Compounding the loss for the family: Antwine’s wife, Evelyn, died yesterday morning after a battle with lung cancer.

A standout football player and NAIA wrestling champion at Southern Illinois, Antwine was a third-round draft pick of the Detroit Lions and an eighth-round pick of the AFL’s Houston Oilers in 1961. He was traded by the Oilers to the Patriots before playing a game.

With the Patriots, the 6-foot, 270-pound tackle became a force. He was a six-time AFL All-Star (1963-68) and was named to the league’s All-Time Team after it merged with the NFL.

Antwine played for the Patriots through 1971 (his final season, 1972, was spent with Philadelphia), and his 39 sacks rank 10th on the franchise’s all-time list.

“For those of us who grew up watching the Boston Patriots, this is a really sad day,’’ Patriots owner Robert Kraft said in a statement. “In the 1960s, the defensive tackle tandem of ‘Twine’ and Jim Lee Hunt were as good as any in the league and helped propel the Patriots to the franchise’s first division championship in 1963.

“Myra and I had the good fortune of hosting Houston and his wife, Evelyn, at my home just two years ago when we honored the Patriots 50th Anniversary Team.

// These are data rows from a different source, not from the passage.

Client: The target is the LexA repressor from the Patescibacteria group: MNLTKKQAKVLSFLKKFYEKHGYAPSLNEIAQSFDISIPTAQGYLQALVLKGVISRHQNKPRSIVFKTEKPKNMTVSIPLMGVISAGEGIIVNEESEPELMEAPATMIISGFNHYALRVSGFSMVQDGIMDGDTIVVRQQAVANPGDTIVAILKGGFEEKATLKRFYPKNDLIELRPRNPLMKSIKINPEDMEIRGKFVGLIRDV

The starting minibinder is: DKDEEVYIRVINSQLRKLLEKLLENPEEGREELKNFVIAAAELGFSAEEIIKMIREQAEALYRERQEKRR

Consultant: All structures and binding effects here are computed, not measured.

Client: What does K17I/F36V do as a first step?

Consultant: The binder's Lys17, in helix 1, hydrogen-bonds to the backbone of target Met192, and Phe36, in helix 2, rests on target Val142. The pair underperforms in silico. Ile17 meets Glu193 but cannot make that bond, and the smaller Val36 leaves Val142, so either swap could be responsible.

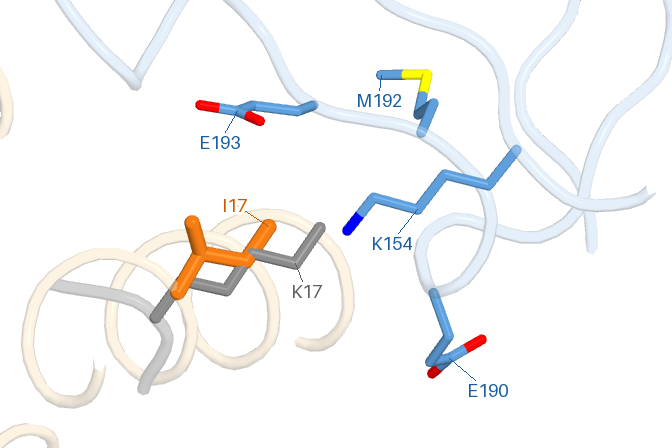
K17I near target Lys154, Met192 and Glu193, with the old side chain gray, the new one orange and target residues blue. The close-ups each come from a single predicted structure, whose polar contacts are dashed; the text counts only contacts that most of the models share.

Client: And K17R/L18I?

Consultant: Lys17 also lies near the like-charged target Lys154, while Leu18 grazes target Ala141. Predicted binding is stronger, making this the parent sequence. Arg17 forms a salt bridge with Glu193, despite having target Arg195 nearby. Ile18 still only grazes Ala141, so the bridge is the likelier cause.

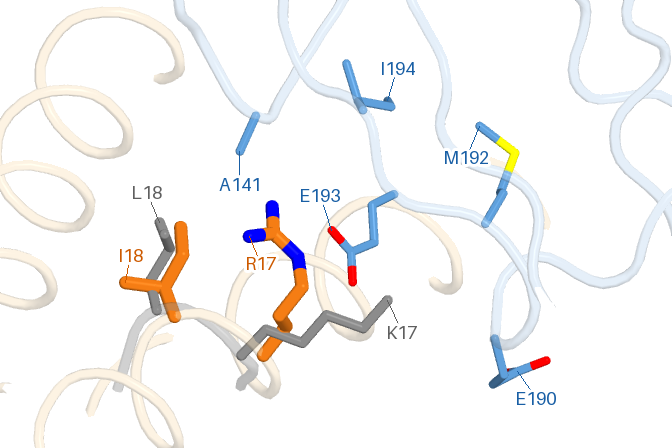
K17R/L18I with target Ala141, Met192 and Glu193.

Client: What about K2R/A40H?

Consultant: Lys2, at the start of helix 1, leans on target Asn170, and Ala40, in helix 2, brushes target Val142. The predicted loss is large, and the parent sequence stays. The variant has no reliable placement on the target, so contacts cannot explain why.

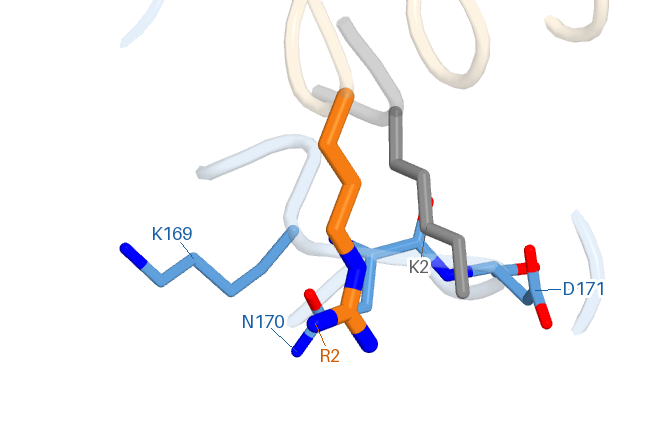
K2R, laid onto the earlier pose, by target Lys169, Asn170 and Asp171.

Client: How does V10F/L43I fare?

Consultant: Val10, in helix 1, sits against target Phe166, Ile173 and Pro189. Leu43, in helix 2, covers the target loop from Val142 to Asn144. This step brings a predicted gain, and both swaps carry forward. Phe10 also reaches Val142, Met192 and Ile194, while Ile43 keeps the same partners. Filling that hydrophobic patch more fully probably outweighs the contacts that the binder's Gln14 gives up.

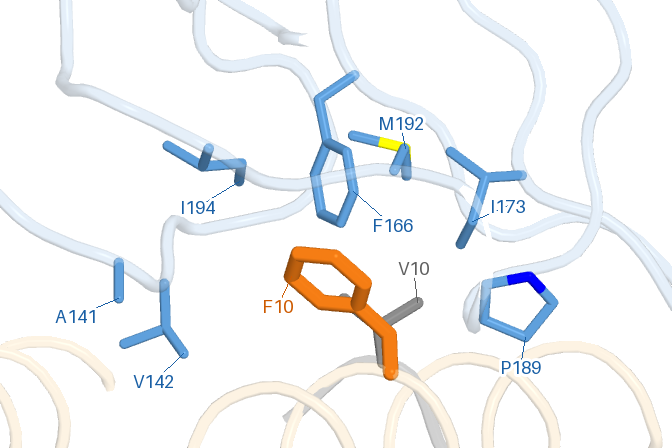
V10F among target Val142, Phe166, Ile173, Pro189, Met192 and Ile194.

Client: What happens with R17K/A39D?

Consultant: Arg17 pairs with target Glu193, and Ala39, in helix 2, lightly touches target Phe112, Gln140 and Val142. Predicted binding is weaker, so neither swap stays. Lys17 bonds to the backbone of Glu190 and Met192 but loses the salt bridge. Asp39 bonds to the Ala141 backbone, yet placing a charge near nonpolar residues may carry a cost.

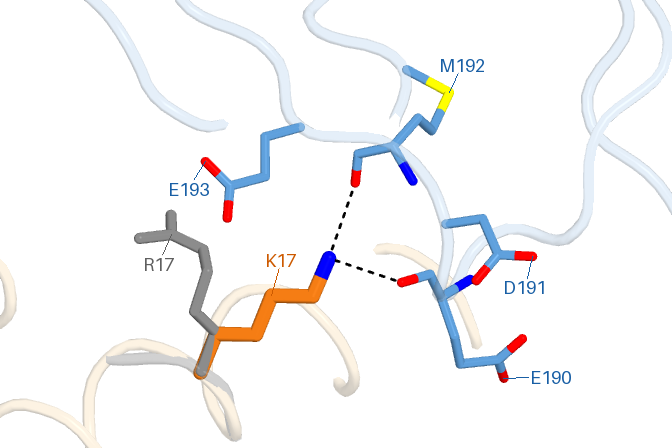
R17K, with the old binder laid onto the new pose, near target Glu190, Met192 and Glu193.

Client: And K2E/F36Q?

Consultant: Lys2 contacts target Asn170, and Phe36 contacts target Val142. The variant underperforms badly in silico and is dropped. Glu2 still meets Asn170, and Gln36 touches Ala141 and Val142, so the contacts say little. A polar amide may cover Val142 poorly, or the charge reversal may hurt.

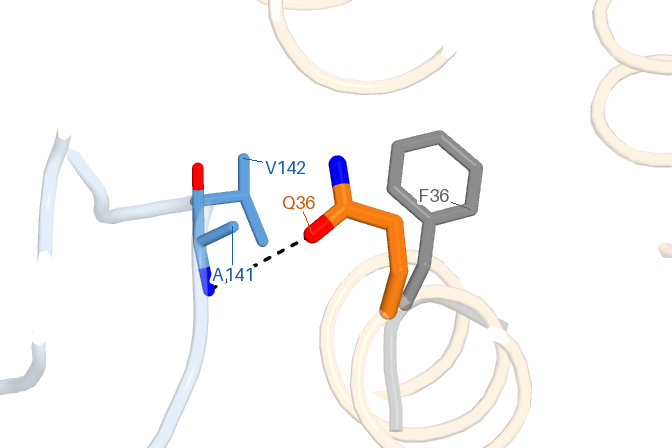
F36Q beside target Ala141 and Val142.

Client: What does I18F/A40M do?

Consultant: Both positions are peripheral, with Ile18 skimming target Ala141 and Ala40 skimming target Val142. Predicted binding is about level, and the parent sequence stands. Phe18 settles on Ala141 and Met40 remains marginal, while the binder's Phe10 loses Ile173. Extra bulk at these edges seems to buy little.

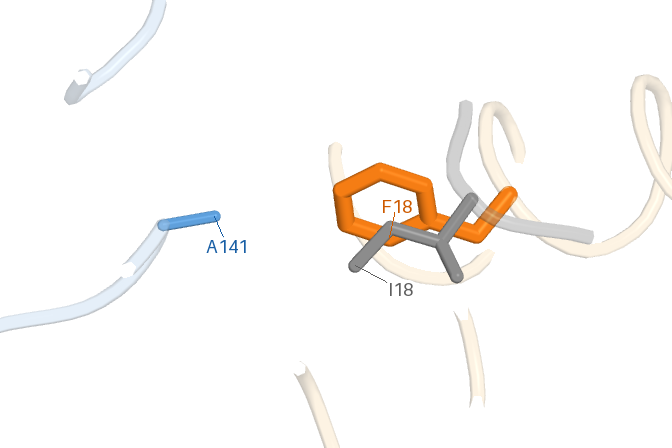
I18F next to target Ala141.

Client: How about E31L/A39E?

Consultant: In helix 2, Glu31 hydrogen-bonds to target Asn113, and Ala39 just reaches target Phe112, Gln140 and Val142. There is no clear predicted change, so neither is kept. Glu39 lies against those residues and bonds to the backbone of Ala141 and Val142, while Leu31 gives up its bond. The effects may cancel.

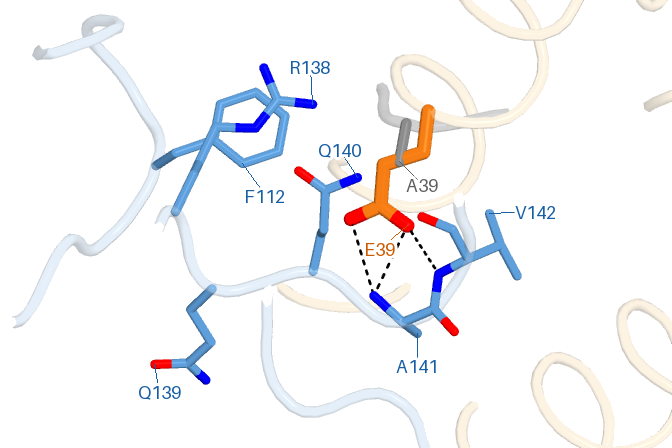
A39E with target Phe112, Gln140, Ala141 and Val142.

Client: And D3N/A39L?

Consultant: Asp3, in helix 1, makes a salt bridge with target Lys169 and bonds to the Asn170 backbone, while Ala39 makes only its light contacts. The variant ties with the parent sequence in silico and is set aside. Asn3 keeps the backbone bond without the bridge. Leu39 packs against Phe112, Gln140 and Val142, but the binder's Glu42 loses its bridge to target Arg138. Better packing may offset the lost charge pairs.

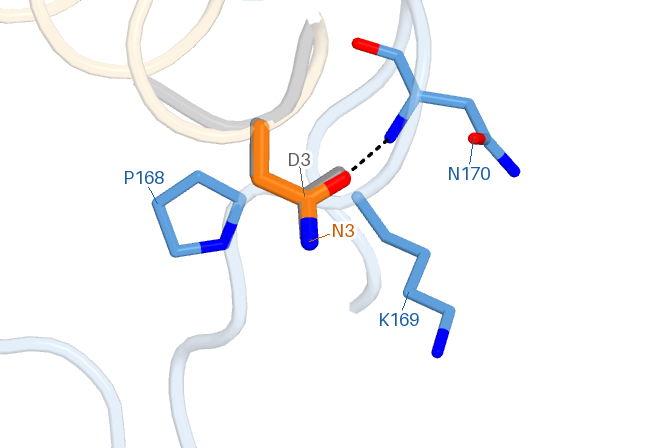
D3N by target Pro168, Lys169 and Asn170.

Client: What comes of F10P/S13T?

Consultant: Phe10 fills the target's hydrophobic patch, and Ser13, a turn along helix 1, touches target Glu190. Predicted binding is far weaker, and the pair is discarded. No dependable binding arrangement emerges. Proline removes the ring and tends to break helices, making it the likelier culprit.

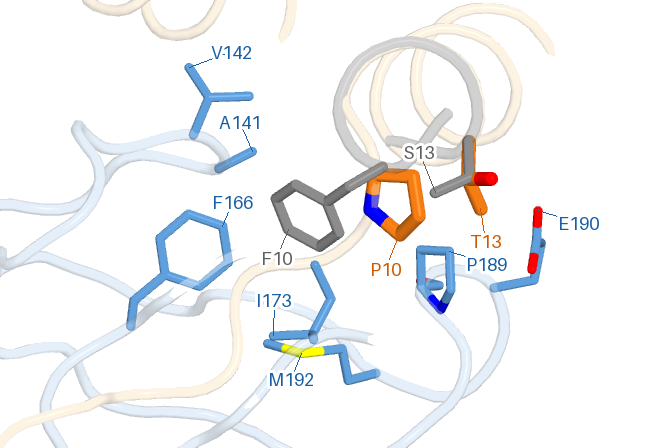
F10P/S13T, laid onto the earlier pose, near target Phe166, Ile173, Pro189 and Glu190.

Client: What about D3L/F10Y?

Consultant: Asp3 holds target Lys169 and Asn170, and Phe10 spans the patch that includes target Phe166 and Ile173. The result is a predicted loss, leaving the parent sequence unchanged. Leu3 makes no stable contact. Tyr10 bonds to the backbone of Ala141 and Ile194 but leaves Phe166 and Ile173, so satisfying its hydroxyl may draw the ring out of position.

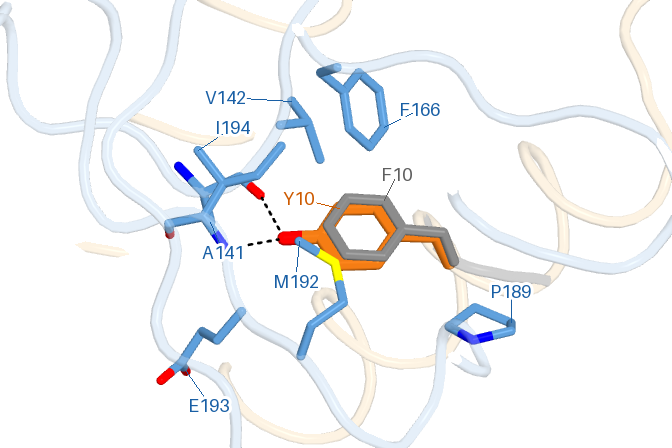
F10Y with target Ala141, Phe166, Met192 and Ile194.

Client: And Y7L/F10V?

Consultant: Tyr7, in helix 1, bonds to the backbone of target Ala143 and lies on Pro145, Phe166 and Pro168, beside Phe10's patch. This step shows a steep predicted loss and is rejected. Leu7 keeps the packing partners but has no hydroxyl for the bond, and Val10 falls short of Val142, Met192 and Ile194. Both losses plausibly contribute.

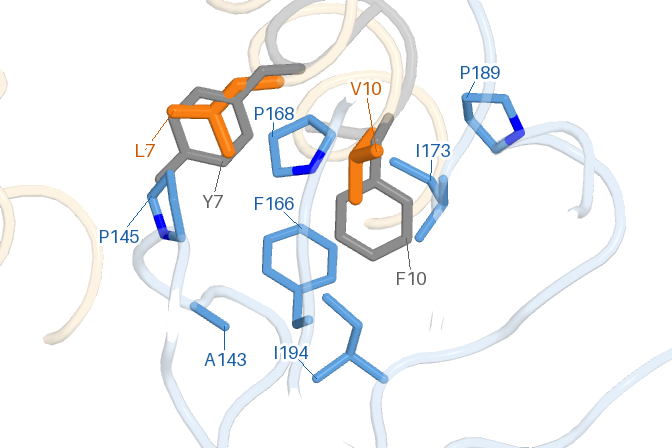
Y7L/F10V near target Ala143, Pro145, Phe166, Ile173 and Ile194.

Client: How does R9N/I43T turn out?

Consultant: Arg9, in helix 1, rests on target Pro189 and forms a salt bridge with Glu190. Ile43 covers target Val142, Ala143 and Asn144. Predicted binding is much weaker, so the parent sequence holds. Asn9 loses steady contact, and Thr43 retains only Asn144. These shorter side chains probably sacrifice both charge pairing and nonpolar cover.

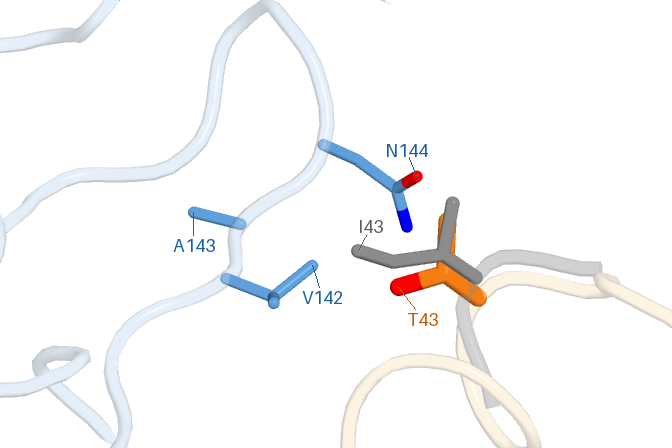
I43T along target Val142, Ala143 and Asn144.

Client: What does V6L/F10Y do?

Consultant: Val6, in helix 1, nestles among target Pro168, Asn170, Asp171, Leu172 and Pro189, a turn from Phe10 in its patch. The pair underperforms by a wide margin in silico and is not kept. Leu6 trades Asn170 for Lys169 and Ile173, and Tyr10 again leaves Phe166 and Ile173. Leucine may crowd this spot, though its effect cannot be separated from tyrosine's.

I loved hearing Houston’s stories about those early days in Boston. It was such a thrill for me, personally, to spend time with the players from that era.

“I am saddened to learn of the deaths of both Houston and Evelyn and want to express my deepest sympathies to the Antwines’ daughter, Regina, and all who mourn her losses. ’’

Antwine may be the most accomplished Patriot yet to be inducted into the team’s Hall of Fame. He was a three-time finalist, but in fan voting, he lost out to Jim Nance, Sam Cunningham, and Drew Bledsoe.

He likely will be the second player chosen for induction by the Senior Selection committee, following center Jon Morris, who was honored this year.

“He probably ranks in my top three favorite teammates of all time,’’ Morris said. “There was a period of time - probably ’63 through ’68 - when he was the best defensive tackle in the AFL. He couldn’t be blocked. Nobody could block him.

“And I speak from experience, because I practiced against him every day and I couldn’t block him.’’

Morris recalled that such was the respect Antwine earned from teammates that he was elected a defensive captain at least six times, and he also was selected as the team’s first representative to the NFL Players Association.

Morris last saw Antwine in 2009, when the Patriots honored the 50th Anniversary team. Even two years ago, Antwine was visibly affected by Alzheimer’s disease, Morris said, and also diabetes. Morris’s wife, Gail, kept in contact with Evelyn Antwine, and the last time they spoke, Evelyn said her cancer had returned but was “under control,’’ so her death came as more of a shock to Morris.

Asked why Antwine was so well-liked, Morris said, “His ability to play, that’s the first thing you notice. You’re talking about one of the best players in the league, but he didn’t act like that.

“He was approachable, well-informed on a variety of topics. I used to sit next to him on airplane flights and we would chat as we flew cross-country.

“He was a really charming, wonderful guy. Everyone that knew him loved him.’’

Funeral arrangements have not yet been announced.